- **WHAT IS EXPECTED**: Line by line, print the records exactly as they are, dropping the pictures.
+++
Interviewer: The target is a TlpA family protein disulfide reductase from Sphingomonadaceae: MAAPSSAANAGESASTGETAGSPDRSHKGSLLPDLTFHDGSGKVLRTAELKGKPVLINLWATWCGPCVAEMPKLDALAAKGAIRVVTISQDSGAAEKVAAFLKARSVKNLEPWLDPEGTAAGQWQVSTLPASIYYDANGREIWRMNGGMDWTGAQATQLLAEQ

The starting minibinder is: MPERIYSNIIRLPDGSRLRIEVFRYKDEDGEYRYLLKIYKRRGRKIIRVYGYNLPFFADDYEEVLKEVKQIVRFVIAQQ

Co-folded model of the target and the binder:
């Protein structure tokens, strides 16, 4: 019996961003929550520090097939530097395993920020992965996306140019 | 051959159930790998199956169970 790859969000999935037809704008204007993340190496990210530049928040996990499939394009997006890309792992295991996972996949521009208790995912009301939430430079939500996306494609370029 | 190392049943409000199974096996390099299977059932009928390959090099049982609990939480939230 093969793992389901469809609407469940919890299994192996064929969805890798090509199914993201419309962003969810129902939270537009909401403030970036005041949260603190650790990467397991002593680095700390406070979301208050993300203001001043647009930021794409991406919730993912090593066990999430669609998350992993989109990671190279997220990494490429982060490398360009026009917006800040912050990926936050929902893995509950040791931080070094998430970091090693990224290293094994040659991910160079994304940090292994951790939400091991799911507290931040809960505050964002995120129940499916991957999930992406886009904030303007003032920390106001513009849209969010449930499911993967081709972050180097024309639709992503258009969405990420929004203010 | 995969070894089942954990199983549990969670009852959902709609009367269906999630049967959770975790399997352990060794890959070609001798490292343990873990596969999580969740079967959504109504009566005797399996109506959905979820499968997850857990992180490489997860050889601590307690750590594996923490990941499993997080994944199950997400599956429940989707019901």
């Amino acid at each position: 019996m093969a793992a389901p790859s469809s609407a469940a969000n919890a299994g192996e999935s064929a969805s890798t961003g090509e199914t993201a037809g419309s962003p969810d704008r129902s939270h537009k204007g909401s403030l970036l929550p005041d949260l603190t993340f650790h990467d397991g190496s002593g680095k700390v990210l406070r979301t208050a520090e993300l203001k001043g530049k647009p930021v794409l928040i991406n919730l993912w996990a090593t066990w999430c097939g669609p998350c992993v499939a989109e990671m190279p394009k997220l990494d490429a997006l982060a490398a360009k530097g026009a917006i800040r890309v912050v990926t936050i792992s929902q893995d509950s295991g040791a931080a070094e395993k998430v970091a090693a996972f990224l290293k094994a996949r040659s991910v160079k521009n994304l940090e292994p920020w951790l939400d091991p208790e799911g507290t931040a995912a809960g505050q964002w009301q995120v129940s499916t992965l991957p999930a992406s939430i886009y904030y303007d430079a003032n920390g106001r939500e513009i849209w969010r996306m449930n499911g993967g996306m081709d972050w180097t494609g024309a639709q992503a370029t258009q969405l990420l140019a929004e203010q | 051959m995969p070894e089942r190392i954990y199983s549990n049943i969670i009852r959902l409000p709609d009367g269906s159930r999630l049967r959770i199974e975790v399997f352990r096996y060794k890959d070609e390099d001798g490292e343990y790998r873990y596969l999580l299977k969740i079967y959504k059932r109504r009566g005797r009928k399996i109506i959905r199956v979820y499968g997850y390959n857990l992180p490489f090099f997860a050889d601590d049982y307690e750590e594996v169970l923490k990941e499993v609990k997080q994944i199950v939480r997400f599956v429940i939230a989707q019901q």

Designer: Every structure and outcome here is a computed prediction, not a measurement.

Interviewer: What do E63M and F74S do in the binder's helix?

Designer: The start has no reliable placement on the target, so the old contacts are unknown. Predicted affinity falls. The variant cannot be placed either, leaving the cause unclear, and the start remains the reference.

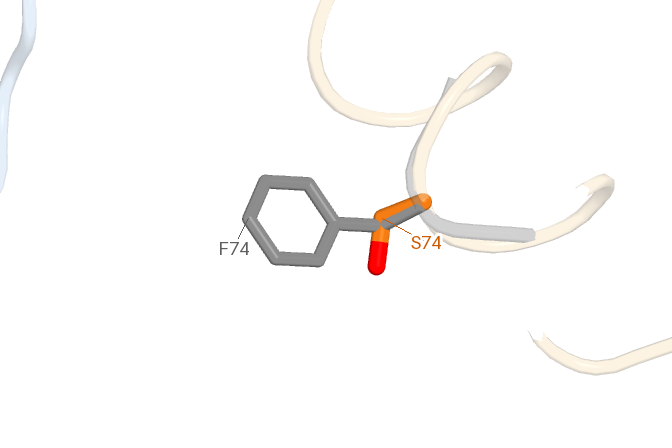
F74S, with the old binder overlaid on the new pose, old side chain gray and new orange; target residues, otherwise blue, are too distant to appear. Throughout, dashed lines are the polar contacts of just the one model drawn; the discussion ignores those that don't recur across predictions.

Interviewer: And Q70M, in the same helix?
+++
- **RESPONSE FOR THIS EXERCISE**:
Interviewer: The target is a TlpA family protein disulfide reductase from Sphingomonadaceae: MAAPSSAANAGESASTGETAGSPDRSHKGSLLPDLTFHDGSGKVLRTAELKGKPVLINLWATWCGPCVAEMPKLDALAAKGAIRVVTISQDSGAAEKVAAFLKARSVKNLEPWLDPEGTAAGQWQVSTLPASIYYDANGREIWRMNGGMDWTGAQATQLLAEQ

The starting minibinder is: MPERIYSNIIRLPDGSRLRIEVFRYKDEDGEYRYLLKIYKRRGRKIIRVYGYNLPFFADDYEEVLKEVKQIVRFVIAQQ

Co-folded model of the target and the binder:
């Protein structure tokens, strides 16, 4: 019996961003929550520090097939530097395993920020992965996306140019 | 051959159930790998199956169970 790859969000999935037809704008204007993340190496990210530049928040996990499939394009997006890309792992295991996972996949521009208790995912009301939430430079939500996306494609370029 | 190392049943409000199974096996390099299977059932009928390959090099049982609990939480939230 093969793992389901469809609407469940919890299994192996064929969805890798090509199914993201419309962003969810129902939270537009909401403030970036005041949260603190650790990467397991002593680095700390406070979301208050993300203001001043647009930021794409991406919730993912090593066990999430669609998350992993989109990671190279997220990494490429982060490398360009026009917006800040912050990926936050929902893995509950040791931080070094998430970091090693990224290293094994040659991910160079994304940090292994951790939400091991799911507290931040809960505050964002995120129940499916991957999930992406886009904030303007003032920390106001513009849209969010449930499911993967081709972050180097024309639709992503258009969405990420929004203010 | 995969070894089942954990199983549990969670009852959902709609009367269906999630049967959770975790399997352990060794890959070609001798490292343990873990596969999580969740079967959504109504009566005797399996109506959905979820499968997850857990992180490489997860050889601590307690750590594996923490990941499993997080994944199950997400599956429940989707019901």
């Amino acid at each position: 019996m093969a793992a389901p790859s469809s609407a469940a969000n919890a299994g192996e999935s064929a969805s890798t961003g090509e199914t993201a037809g419309s962003p969810d704008r129902s939270h537009k204007g909401s403030l970036l929550p005041d949260l603190t993340f650790h990467d397991g190496s002593g680095k700390v990210l406070r979301t208050a520090e993300l203001k001043g530049k647009p930021v794409l928040i991406n919730l993912w996990a090593t066990w999430c097939g669609p998350c992993v499939a989109e990671m190279p394009k997220l990494d490429a997006l982060a490398a360009k530097g026009a917006i800040r890309v912050v990926t936050i792992s929902q893995d509950s295991g040791a931080a070094e395993k998430v970091a090693a996972f990224l290293k094994a996949r040659s991910v160079k521009n994304l940090e292994p920020w951790l939400d091991p208790e799911g507290t931040a995912a809960g505050q964002w009301q995120v129940s499916t992965l991957p999930a992406s939430i886009y904030y303007d430079a003032n920390g106001r939500e513009i849209w969010r996306m449930n499911g993967g996306m081709d972050w180097t494609g024309a639709q992503a370029t258009q969405l990420l140019a929004e203010q | 051959m995969p070894e089942r190392i954990y199983s549990n049943i969670i009852r959902l409000p709609d009367g269906s159930r999630l049967r959770i199974e975790v399997f352990r096996y060794k890959d070609e390099d001798g490292e343990y790998r873990y596969l999580l299977k969740i079967y959504k059932r109504r009566g005797r009928k399996i109506i959905r199956v979820y499968g997850y390959n857990l992180p490489f090099f997860a050889d601590d049982y307690e750590e594996v169970l923490k990941e499993v609990k997080q994944i199950v939480r997400f599956v429940i939230a989707q019901q």

Designer: Every structure and outcome here is a computed prediction, not a measurement.

Interviewer: What do E63M and F74S do in the binder's helix?

Designer: The start has no reliable placement on the target, so the old contacts are unknown. Predicted affinity falls. The variant cannot be placed either, leaving the cause unclear, and the start remains the reference.

F74S, with the old binder overlaid on the new pose, old side chain gray and new orange; target residues, otherwise blue, are too distant to appear. Throughout, dashed lines are the polar contacts of just the one model drawn; the discussion ignores those that don't recur across predictions.

Interviewer: And Q70M, in the same helix?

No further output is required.